Data for processing START

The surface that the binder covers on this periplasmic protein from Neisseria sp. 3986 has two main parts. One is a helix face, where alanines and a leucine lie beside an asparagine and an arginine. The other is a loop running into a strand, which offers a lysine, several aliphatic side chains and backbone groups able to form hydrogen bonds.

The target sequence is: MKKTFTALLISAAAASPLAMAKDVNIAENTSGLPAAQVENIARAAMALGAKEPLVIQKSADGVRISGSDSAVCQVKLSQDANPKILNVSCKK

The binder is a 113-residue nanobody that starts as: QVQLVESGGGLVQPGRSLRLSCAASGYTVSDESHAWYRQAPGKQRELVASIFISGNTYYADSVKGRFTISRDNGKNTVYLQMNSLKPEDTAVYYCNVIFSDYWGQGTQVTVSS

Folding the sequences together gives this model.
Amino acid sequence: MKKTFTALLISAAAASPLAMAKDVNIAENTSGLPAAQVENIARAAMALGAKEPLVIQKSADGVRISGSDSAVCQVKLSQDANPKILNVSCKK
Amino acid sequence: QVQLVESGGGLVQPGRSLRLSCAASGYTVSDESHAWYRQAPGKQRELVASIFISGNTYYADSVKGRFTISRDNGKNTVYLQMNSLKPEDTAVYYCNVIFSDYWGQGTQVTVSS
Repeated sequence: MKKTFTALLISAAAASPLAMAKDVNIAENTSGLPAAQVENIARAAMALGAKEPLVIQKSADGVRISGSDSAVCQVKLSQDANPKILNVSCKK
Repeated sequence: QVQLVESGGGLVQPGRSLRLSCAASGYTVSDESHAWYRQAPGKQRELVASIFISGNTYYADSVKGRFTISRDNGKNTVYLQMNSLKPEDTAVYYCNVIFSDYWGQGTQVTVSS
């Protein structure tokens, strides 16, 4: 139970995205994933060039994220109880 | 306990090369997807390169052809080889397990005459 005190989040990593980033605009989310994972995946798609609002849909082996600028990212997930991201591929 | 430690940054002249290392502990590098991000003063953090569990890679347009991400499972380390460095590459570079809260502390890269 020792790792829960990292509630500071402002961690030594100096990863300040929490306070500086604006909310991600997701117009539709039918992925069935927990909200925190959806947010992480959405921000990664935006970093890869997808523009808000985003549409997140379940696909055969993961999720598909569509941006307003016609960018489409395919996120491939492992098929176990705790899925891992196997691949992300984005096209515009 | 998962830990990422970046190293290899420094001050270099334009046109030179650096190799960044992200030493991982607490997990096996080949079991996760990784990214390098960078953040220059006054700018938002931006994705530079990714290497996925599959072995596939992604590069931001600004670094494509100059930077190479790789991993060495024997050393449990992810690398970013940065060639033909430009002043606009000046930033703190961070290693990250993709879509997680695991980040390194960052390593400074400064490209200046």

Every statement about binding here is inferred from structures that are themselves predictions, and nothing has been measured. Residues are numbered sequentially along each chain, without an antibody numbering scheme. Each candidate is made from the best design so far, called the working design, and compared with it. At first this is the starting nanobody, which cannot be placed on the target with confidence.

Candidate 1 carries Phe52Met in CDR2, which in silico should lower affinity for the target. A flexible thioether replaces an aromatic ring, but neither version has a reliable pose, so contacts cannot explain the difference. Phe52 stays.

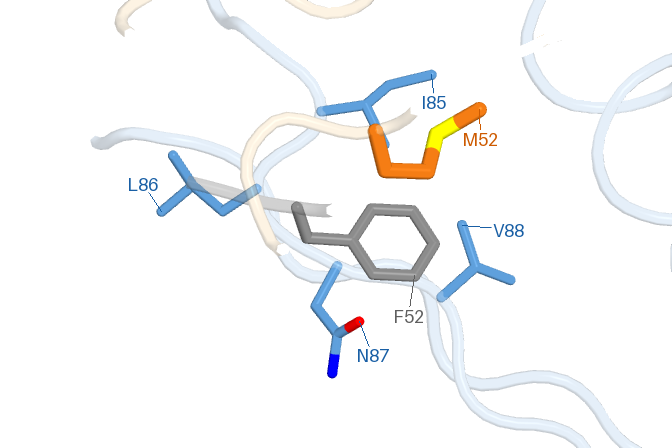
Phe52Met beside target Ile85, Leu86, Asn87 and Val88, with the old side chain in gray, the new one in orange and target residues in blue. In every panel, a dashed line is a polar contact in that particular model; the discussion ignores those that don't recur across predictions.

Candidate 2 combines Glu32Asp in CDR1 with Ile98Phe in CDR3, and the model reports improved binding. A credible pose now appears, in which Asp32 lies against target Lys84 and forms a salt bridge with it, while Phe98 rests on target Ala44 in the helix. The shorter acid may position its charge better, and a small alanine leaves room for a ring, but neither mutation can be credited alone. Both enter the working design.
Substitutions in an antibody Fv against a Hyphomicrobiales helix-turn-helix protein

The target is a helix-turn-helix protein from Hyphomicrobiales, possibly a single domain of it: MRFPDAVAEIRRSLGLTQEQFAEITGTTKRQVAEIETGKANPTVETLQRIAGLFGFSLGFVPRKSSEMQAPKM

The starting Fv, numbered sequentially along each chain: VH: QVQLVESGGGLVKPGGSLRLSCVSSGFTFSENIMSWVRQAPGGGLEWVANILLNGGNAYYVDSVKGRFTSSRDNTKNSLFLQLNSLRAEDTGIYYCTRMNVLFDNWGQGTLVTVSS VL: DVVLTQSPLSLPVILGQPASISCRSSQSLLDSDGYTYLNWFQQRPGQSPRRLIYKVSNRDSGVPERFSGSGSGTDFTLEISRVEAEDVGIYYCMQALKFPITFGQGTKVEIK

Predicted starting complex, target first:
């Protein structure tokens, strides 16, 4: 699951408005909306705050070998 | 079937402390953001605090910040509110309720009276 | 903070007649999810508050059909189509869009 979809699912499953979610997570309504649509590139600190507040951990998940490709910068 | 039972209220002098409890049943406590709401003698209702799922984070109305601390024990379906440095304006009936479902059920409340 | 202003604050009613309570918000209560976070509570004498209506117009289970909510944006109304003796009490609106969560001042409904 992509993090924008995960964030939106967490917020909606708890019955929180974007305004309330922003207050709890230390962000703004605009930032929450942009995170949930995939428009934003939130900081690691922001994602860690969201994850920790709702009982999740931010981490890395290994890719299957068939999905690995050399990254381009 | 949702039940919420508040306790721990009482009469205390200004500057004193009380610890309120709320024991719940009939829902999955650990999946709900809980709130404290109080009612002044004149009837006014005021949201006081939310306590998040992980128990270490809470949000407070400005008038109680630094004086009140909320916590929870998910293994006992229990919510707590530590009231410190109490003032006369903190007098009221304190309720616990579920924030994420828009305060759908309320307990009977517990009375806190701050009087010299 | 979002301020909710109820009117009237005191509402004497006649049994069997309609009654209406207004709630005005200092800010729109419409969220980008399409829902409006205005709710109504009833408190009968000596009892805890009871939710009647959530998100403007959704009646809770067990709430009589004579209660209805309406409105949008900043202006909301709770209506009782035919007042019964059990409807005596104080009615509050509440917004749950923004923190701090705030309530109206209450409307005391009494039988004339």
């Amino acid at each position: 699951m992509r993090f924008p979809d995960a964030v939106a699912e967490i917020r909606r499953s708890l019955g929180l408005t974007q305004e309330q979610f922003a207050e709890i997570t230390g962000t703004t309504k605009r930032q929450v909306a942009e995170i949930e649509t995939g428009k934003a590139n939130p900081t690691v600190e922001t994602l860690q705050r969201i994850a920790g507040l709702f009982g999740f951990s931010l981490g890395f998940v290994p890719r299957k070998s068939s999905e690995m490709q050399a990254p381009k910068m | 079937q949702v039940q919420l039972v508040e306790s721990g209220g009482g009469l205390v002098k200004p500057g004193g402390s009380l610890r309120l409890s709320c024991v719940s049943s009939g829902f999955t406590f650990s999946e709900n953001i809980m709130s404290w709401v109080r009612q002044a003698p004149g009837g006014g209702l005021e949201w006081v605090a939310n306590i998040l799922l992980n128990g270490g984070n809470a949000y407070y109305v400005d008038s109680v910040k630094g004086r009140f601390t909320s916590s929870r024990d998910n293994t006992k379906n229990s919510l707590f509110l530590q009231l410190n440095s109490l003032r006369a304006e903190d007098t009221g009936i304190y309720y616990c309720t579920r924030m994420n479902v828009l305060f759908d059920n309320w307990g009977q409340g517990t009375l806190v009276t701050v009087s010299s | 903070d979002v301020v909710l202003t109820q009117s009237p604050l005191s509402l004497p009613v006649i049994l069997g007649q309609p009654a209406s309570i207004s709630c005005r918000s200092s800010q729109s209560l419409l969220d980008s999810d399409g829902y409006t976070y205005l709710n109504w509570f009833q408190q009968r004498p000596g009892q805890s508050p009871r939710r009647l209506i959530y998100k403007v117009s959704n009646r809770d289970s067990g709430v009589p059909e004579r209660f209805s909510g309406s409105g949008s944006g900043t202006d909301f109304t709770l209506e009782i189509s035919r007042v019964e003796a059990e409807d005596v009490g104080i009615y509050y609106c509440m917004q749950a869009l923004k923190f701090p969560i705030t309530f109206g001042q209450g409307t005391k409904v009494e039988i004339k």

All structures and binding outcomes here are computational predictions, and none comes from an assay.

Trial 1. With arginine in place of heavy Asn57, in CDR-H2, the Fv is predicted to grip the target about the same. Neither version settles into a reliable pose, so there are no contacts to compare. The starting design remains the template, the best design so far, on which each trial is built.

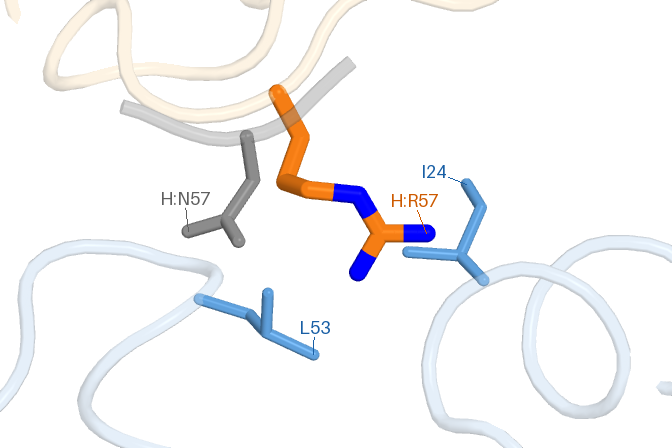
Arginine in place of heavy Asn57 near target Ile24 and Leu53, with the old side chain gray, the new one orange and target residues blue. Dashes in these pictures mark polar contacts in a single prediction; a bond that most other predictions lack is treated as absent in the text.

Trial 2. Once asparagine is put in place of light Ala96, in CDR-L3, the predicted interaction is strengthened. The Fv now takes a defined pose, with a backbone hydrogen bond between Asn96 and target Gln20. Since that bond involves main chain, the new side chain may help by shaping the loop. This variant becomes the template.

Data for processing END

__Your instructions__:
Out of the data above, give again only the lines starting at the one holding "The starting Fv, numbered" and ending at the one holding "Predicted starting complex, target", unchanged.

__Problem solution__:
The starting Fv, numbered sequentially along each chain: VH: QVQLVESGGGLVKPGGSLRLSCVSSGFTFSENIMSWVRQAPGGGLEWVANILLNGGNAYYVDSVKGRFTSSRDNTKNSLFLQLNSLRAEDTGIYYCTRMNVLFDNWGQGTLVTVSS VL: DVVLTQSPLSLPVILGQPASISCRSSQSLLDSDGYTYLNWFQQRPGQSPRRLIYKVSNRDSGVPERFSGSGSGTDFTLEISRVEAEDVGIYYCMQALKFPITFGQGTKVEIK

Predicted starting complex, target first:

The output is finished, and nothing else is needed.